Старик взволнованно посмотрел на меня.
— Мне кажется, ты стал как-то агрессивен, Герман!
— Это уж точно вы подметили. Я и сам не знаю, что со мной. Я раньше таким не был. Это последнее время меня стала посещать какая-то злость и ненависть ко всему окружающему.
— Ты должен держать себя в ру…, — он не договорил. За окном все сильно осветилось, а через секунду раздался такой треск и грохот, что затрещали стекла в оконной раме. Я вскочил с табурета и подошел к окну.
— Вот это долбануло! — сказал старик. — Слышишь, как Рени залаял. (Так звали соседского пса, за которым присматривал Иван Тимофеевич).
Я уселся обратно на ещё теплый табурет и сделал глоток горячего чая, который приятным теплом согрел меня.
— Тебе необходимо научиться держать себя в руках.
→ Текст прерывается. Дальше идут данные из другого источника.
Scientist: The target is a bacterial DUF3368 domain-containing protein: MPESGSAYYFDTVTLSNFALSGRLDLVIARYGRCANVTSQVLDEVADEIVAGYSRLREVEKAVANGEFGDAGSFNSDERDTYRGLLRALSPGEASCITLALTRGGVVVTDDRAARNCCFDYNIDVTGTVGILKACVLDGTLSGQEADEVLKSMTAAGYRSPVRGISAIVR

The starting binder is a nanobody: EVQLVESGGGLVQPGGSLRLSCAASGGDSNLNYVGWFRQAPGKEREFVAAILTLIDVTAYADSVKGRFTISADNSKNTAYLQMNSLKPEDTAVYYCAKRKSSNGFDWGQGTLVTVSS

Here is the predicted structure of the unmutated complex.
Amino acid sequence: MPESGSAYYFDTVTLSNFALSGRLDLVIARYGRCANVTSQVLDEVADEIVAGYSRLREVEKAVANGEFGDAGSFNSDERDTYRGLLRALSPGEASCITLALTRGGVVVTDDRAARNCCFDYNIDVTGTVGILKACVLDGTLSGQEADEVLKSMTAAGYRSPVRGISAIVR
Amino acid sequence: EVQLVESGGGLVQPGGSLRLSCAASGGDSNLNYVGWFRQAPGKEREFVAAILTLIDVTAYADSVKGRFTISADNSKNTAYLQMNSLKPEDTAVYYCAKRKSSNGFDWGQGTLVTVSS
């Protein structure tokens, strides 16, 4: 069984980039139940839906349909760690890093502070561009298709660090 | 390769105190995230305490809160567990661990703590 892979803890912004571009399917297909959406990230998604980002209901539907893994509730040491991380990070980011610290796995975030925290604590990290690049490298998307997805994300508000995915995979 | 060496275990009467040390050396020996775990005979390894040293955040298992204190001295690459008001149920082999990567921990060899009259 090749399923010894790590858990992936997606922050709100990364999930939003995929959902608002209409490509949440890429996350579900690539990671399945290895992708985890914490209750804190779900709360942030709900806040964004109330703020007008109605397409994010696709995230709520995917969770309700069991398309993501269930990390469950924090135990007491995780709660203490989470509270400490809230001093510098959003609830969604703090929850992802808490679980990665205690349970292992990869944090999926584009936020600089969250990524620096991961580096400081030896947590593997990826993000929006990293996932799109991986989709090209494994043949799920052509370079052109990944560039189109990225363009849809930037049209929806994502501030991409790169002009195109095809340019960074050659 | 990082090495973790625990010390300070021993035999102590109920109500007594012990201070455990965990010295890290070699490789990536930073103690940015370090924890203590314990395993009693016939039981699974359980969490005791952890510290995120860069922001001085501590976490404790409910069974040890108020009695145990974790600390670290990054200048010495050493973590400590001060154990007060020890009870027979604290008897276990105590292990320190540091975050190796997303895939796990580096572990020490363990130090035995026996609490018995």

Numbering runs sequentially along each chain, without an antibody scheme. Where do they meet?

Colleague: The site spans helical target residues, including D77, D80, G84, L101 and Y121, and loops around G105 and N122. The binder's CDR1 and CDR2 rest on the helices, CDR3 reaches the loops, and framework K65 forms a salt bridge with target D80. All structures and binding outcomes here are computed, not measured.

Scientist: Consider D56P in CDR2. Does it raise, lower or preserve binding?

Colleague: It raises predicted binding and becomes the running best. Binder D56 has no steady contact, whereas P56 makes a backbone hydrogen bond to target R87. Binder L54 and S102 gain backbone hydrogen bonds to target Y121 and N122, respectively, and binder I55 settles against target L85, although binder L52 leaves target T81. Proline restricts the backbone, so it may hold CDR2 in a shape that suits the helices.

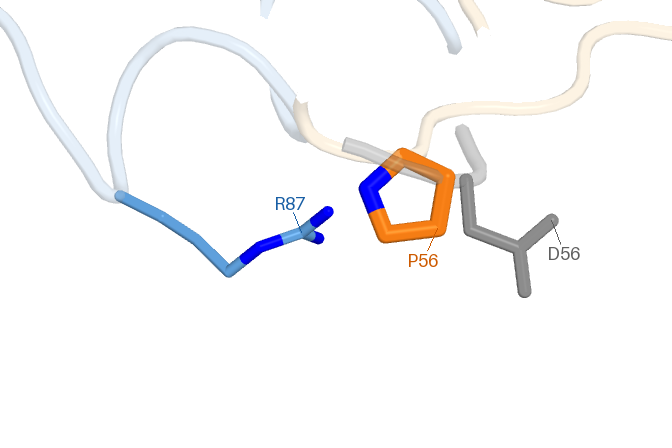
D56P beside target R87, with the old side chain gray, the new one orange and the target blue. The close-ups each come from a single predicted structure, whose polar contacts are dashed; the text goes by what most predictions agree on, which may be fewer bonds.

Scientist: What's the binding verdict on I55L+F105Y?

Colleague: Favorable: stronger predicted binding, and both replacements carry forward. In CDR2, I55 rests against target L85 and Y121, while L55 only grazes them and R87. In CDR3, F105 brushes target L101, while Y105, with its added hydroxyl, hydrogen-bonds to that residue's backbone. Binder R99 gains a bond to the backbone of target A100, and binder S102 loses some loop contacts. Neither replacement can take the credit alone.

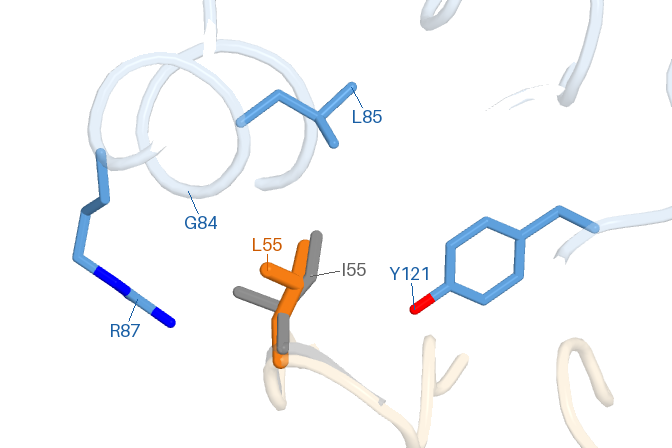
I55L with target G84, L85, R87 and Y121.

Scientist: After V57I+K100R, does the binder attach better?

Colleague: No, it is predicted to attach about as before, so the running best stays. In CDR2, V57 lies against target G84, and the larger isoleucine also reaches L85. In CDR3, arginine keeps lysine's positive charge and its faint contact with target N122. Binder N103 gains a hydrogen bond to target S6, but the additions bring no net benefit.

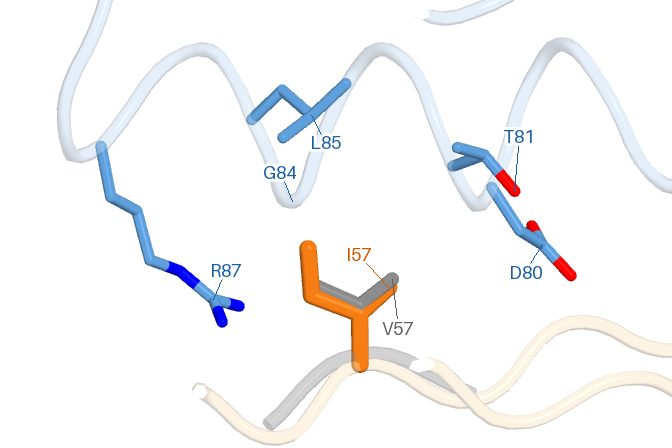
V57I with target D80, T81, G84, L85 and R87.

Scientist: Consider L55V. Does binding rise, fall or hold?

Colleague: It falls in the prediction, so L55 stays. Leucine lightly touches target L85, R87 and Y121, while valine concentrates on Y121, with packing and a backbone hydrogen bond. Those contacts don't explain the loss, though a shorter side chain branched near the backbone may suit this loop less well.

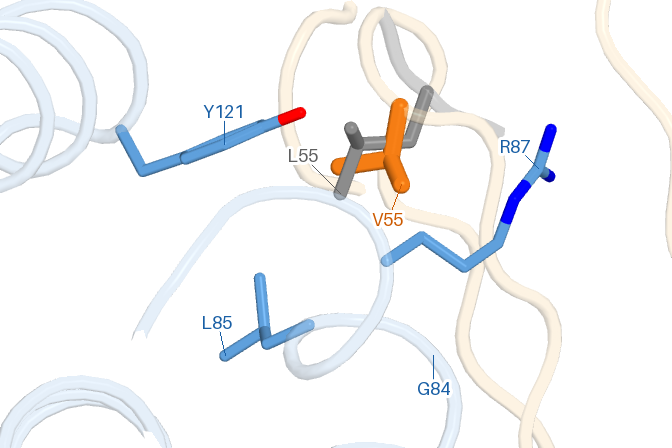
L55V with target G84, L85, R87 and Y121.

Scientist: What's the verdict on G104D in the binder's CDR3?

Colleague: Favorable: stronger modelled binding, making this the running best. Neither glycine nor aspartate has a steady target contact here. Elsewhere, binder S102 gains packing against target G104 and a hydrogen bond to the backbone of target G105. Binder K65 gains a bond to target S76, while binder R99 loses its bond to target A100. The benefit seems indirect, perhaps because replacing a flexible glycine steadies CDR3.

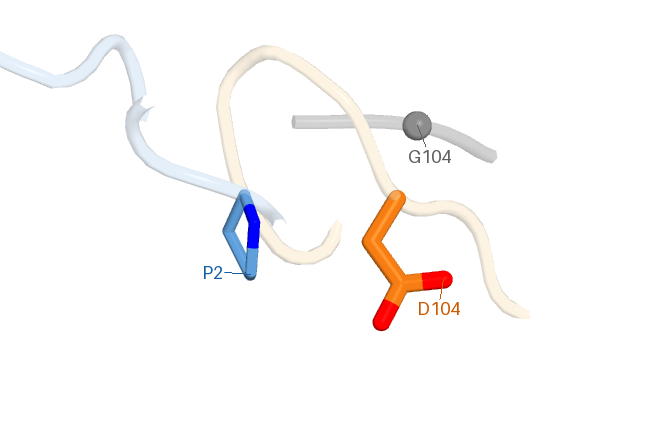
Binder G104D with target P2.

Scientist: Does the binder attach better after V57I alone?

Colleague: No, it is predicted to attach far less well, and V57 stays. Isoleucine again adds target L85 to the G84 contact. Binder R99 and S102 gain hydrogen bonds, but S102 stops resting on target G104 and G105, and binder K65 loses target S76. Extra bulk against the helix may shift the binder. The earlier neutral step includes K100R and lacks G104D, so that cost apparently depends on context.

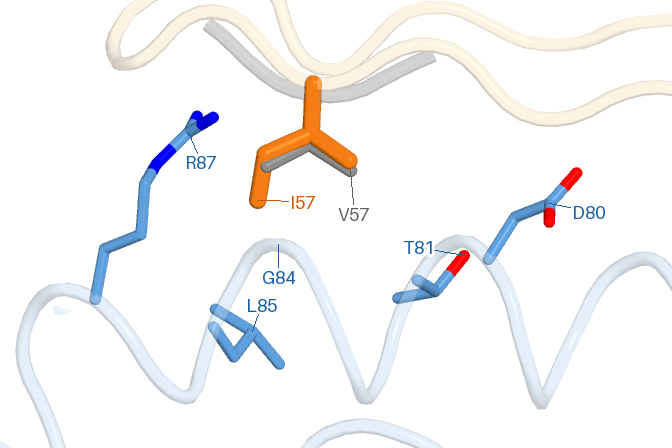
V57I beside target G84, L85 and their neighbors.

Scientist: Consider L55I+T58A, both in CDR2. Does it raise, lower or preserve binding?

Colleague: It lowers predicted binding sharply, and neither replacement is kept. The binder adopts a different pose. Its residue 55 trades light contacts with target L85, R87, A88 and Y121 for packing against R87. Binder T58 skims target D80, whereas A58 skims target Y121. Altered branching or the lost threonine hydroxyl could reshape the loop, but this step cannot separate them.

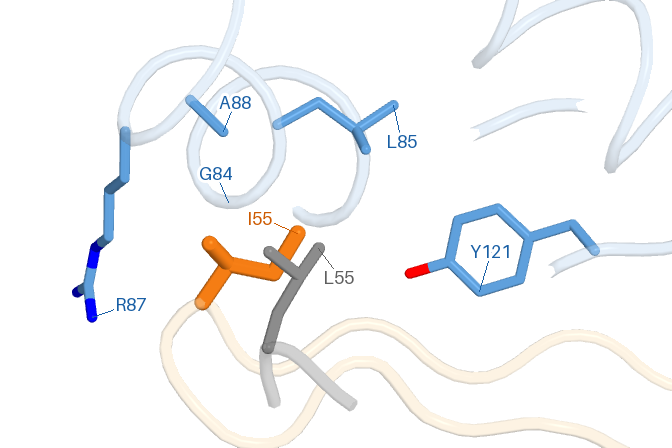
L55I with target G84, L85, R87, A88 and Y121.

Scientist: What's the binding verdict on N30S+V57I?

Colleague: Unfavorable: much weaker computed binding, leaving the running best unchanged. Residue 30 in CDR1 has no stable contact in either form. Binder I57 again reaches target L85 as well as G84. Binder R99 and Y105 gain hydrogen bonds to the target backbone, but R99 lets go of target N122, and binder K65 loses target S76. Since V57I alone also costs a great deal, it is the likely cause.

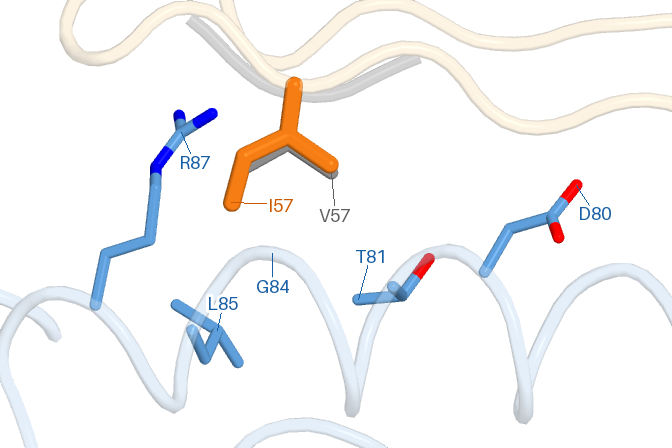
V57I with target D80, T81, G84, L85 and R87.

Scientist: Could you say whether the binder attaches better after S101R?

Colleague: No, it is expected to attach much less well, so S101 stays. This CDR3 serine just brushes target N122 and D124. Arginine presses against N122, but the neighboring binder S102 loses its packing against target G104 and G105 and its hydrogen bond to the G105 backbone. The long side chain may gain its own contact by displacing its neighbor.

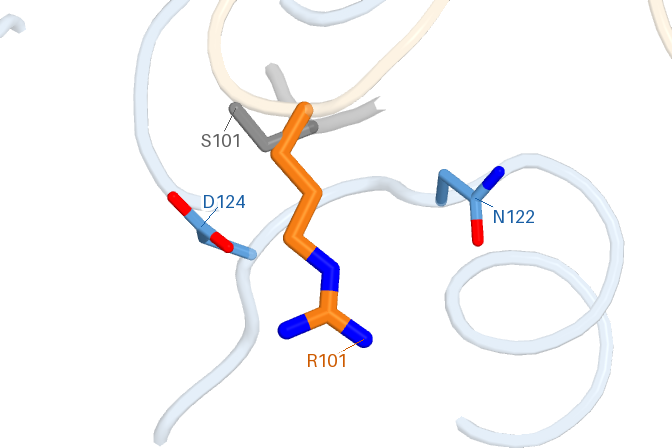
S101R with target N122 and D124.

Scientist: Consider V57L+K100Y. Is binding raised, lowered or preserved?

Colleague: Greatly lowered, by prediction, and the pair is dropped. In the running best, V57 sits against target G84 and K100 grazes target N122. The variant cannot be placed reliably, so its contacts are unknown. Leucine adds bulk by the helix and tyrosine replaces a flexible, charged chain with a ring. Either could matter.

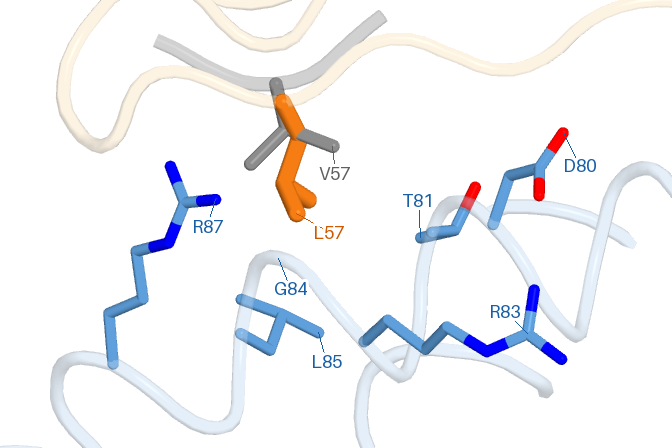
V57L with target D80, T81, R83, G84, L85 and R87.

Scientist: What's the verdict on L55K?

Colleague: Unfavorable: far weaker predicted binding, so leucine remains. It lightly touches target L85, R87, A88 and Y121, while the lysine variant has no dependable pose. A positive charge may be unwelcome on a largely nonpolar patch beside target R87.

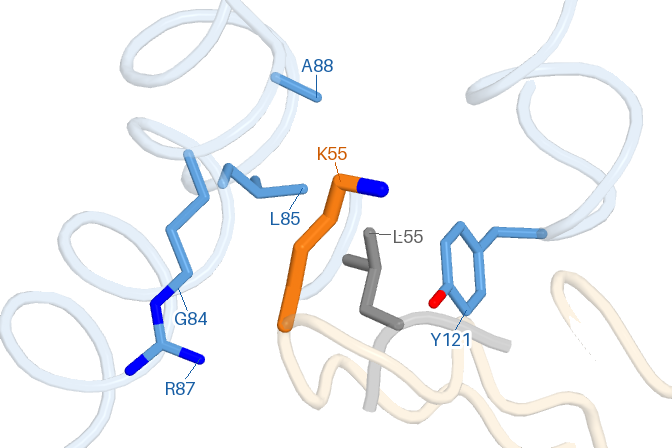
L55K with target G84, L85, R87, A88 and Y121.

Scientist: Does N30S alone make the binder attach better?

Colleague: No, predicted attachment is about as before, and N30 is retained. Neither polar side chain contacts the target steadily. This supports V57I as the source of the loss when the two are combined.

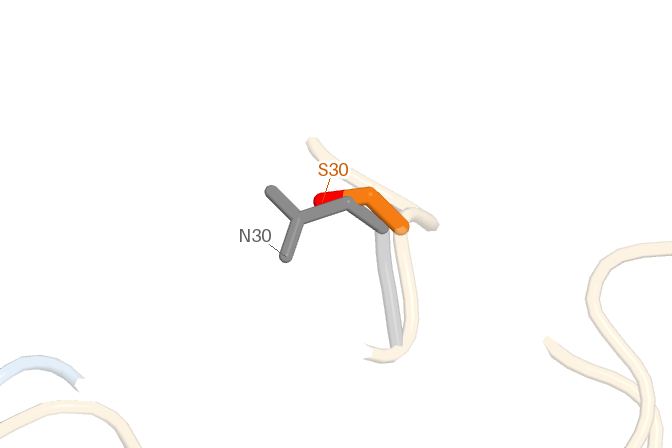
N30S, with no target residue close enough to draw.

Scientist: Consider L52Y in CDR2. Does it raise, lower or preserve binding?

Ты сам мне говорил как-то о семи добродетелях. И вспомни, что три из них есть не что иное, как стойкость, умеренность и благоразумие. Ты не должен думать о всяких мерзостях, которые ты высказал мне пару минут назад. Что это значит — размозжить человеку голову? Ты в своем уме? Не суди Родина — это не твое… Не тебе судить его.
— Я и не судил его… — начал я, но старик перебил меня.
— Ты должен быть стойким, — продолжал он назидательным тоном, — все рассудится само собой. Вот увидишь.
— Да как же все рассудится? Как можно оставить его поступок безнаказанным? Что делать теперь Кате? Кто ей поможет? — нервно спрашивал я.
— В конце концов, у нее есть отец.
— Да что отец? Он нам вчера все наврал, — вспомнил я.
— Что именно? — поинтересовался старик.
— Про мать наврал. Она на самом деле умерла семь лет назад.
Старик цокнул губами, перекрестился и покачал головой.
— Про работу наврал, — продолжил я. — Он никогда нигде не работал. Это мне Катя все рассказала.
— Вот негодяй!
— Я люблю Катю. Я хочу ей помочь. Только мне кажется, что ей на меня плевать. Но мне все равно. Я его, ей Богу, убью. Убью! — крикнул и ударил кулаком по столу, от чего подпрыгнули чашки.
— А ну-ка, возьми себя в руки! — хрипло вскрикнул Иван Тимофеевич.
На минуту воцарилось молчание.
— Простите меня, это опять эта злость. Я не могу с ней совладать. И еще дядя звонил. Он сообщил, что у матери пневмония. Она в больнице с высокой температурой. Я теперь не знаю, что мне и делать, — я закрыл лицо руками и заплакал.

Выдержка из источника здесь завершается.